While the lack of justice in the King beating was the immediate cause of the uprising, its roots went much deeper. They sprang from the decades of police brutality, economic catastrophe and constant racism from whites. Until the late 1970s, many of the poverty-stricken “looters,” had good-paying union jobs at four rubber plants, three auto plants and two steel plants, all of which were shut down at the urging of neo-liberal advocates. Thousands more in South Central and East Los Angeles became unemployed as many small manufacturers that supplied the big plants went under.
As the uprising gathered momentum, it spread throughout the area, from Long Beach to Venice. There was little property damage in Venice, compared to other pockets of poverty around L.A. A store was burned on Lincoln Blvd., but it was later determined that it was torched by its owner to collect the insurance money. Venice, and other parts of the city, hosted 4,000 California National Guard troops. Ocean Front Walk was closed down with bayonets.
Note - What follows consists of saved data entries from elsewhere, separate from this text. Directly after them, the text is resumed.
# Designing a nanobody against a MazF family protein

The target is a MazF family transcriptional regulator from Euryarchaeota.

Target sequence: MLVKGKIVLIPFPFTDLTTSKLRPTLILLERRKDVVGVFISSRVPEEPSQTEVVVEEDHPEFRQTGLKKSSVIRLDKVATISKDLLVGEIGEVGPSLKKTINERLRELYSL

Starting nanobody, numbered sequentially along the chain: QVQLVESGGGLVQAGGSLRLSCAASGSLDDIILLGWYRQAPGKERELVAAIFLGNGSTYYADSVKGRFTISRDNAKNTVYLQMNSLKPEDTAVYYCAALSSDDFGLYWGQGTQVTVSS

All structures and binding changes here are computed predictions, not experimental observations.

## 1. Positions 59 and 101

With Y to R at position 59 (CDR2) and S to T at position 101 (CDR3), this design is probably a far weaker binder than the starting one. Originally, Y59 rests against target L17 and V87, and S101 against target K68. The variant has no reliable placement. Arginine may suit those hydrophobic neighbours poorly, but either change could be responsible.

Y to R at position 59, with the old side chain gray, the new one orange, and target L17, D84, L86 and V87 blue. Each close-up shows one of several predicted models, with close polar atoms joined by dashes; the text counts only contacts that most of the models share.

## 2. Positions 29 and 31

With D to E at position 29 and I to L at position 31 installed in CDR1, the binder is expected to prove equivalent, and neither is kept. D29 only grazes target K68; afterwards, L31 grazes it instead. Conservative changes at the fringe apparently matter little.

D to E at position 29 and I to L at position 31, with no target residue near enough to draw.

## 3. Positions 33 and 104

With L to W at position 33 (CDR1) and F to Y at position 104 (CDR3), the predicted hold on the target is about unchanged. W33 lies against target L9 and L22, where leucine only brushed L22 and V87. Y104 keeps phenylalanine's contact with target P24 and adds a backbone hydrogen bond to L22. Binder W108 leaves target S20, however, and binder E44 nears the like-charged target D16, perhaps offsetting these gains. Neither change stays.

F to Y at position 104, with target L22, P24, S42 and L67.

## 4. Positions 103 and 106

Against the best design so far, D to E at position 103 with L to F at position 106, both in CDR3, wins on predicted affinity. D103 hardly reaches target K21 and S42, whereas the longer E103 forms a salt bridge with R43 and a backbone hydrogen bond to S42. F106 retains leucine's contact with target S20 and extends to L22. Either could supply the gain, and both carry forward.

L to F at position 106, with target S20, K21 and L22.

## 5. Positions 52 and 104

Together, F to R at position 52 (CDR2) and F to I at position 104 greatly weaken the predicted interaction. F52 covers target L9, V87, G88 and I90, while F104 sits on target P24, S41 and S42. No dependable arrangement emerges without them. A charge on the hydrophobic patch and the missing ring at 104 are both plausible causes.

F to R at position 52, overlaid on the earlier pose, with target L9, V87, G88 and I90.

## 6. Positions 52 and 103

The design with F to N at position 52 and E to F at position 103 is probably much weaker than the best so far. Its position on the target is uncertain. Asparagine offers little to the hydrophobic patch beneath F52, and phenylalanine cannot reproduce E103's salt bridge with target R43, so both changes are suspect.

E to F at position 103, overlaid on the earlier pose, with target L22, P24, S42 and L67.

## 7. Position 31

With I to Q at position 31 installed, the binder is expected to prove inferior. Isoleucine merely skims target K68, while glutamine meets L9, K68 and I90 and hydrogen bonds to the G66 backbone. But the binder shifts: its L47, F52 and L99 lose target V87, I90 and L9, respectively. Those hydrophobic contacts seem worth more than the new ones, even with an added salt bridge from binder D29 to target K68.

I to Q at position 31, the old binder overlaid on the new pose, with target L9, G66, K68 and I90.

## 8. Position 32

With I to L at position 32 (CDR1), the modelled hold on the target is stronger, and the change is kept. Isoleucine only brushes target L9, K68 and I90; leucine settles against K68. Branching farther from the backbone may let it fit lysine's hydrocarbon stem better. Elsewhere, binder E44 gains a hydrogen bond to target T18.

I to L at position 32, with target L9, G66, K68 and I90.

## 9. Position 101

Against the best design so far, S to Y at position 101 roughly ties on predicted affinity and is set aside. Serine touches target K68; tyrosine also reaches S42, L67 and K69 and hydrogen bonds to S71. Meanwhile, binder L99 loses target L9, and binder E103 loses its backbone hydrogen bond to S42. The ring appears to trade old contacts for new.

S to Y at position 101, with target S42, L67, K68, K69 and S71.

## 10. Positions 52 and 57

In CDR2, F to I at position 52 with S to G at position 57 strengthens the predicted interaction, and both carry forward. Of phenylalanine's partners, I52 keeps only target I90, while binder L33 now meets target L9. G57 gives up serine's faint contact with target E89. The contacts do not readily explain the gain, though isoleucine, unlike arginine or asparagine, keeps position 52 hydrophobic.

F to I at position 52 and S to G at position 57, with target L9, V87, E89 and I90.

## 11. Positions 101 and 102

Most of the action in Venice was well off the ocean front. An apartment building in Oakwood was burnt down by a large group of locals who were expressing their anger at new, unfriendly “yuppies” moving into their hood. Community organizer Melvyn Hayward worked tirelessly to end the violence. He stated later that, in a novel twist, other parts of Venice did not go up in flames only because members of a local gang, the Shoreline Crips, calmed down the angry crowds of non-gang residents.
In the aftermath of the uprising, a half-hearted effort was made to reconstruct the damaged businesses and increase economic activity in the poorest neighborhoods. A public-private organization called Rebuild LA was created and Peter Ueberroth was named to lead it. He had previously made a success of the first privatized Olympics, held in Los Angeles in 1984. However, his entrepreneurship didn’t work this time. Rebuild LA quickly faded into oblivion.
Today, much of Los Angeles is still in the throes of poverty; higher education is even farther out of reach than it was in 1992; and unemployment reached 20 percent in some neighborhoods even before the new “Great Recession.”
On the other hand, the LAPD has become militarized, with high-tech weapons (soon to include drones) and many officers who have experience in urban warfare in Fallujah, Baghdad and Kandahar. Even so, a random, unscientific poll around Venice reveals that many people think it’s just a matter of time until the next uprising. I asked one San Juan Avenue resident at the art opening when he thought the next uprising might occur; he answered, “When Zimmerman goes free.” (George Zimmerman was the vigilante killer of Black teenager Trayvon Martin). Of course, Zimmerman went free in Florida, Trayvon Martin’s life was taken from him, and there is still no justice in the Black community. It has now been 27 years since the 1993 Uprising and, once again, we’re fighting in the streets for justice.